Importantly, even the allegation that the former employee held a high-level position with the employer that resulted in him being exposed to the employer’s confidential strategic business information was not sufficient to support a finding that the covenant was reasonable. The Court held that no matter how high level an employee may be, there is no protectable business interest that justifies such a limitless restriction as the one the employer sought to enforce.
Moreover, given the sweeping nature of the restrictive covenant, the Court declined the employer’s request to “blue pencil” it, explaining that Illinois law requires courts not to rewrite the activity scope of a restrictive covenant when the scope as drafted originally is so broad as to be “patently unfair.” The Court explained that such a remedy is available only to redefine the geographic scope of a restrictive covenant where the activity scope is otherwise reasonable.

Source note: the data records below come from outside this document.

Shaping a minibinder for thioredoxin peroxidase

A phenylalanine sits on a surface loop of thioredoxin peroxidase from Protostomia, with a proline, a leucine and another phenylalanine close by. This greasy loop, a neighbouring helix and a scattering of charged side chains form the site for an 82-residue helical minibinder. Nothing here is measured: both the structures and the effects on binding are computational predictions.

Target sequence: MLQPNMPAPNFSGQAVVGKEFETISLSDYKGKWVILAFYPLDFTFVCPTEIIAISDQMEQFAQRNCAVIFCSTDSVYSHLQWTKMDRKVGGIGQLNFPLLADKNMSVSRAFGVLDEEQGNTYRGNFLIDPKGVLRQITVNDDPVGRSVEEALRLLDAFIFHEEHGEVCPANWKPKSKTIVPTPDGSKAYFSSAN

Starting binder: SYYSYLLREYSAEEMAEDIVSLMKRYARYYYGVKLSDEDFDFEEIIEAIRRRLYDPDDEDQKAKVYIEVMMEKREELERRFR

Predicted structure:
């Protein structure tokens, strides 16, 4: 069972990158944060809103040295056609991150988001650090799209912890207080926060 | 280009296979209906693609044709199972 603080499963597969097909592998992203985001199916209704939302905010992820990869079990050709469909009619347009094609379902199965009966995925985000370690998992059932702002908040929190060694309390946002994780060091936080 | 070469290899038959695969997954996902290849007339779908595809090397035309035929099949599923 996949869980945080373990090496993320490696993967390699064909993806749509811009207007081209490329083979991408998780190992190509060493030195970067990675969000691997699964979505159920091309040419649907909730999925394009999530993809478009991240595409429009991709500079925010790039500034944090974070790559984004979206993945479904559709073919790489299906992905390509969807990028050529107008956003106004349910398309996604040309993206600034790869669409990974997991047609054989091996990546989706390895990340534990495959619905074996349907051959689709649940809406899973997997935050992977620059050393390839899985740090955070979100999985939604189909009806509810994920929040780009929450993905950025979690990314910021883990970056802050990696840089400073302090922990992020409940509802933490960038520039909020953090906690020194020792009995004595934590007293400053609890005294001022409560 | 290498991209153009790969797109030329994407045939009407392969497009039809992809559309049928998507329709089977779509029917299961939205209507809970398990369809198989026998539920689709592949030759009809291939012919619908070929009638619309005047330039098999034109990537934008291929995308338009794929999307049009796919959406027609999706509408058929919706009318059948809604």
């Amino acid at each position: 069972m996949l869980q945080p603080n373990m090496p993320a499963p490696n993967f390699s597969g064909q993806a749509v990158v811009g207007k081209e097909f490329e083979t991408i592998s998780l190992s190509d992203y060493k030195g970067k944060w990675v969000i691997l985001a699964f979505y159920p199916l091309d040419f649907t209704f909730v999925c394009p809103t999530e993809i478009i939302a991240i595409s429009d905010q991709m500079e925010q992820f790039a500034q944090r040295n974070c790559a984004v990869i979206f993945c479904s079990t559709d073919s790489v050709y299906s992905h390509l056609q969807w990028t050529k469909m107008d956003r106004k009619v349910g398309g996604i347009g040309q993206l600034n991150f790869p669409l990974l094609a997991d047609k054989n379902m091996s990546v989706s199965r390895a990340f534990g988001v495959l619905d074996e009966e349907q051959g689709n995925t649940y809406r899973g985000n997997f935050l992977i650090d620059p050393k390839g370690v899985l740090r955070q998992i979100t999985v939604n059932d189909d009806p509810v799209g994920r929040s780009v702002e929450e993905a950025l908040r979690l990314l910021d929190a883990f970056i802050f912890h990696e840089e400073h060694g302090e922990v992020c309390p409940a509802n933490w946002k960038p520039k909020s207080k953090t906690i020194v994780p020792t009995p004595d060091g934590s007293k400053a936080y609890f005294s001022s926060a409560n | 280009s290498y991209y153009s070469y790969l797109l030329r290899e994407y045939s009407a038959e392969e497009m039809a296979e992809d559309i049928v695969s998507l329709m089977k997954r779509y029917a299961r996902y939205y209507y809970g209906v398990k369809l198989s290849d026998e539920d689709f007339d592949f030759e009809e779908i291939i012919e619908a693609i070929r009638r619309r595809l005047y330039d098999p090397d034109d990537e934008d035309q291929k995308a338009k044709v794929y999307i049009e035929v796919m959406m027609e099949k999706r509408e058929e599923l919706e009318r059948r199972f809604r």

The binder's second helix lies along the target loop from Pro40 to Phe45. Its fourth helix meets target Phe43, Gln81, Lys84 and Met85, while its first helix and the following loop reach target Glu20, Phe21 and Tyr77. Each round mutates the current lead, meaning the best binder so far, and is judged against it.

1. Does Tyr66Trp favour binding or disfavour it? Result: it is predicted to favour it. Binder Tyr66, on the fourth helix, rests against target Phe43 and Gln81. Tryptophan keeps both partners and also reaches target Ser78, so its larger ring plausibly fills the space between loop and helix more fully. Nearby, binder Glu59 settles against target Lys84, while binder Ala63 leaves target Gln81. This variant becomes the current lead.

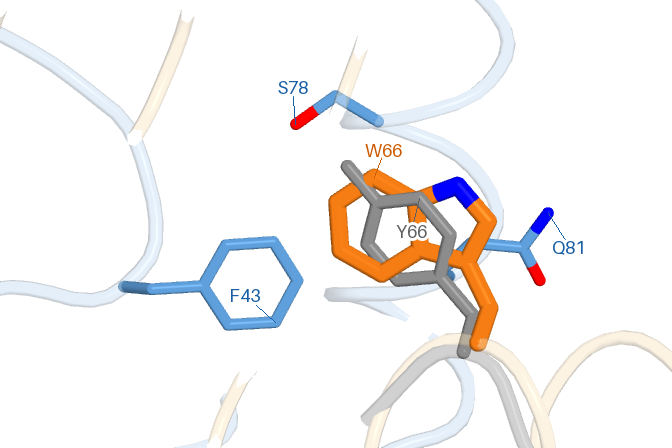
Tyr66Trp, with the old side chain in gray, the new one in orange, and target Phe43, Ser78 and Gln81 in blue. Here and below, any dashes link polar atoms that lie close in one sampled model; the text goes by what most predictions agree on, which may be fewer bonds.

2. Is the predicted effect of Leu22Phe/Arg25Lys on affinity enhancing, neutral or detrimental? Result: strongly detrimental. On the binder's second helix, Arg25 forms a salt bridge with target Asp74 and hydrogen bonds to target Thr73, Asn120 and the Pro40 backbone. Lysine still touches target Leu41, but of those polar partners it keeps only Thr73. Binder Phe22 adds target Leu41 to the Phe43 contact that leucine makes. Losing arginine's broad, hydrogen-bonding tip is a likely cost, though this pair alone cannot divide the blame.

Given the trend that we have observed of courts striking down broad, sweeping restrictive covenants, we have previously cautioned employers to craft restrictive covenants with care and in conjunction with legal counsel, in addition to relying on covenants only when necessary to protect a specific, legitimate business interest. (See “Illinois Attorney General Targets Customer Service Worker Non-Competition Provisions”) This case, where the Court struck down an indiscriminate and generic restrictive covenant at the earliest possible stage of litigation, emphasizes the risk of using such restrictive covenants even with high-level employees that have access to sensitive business information.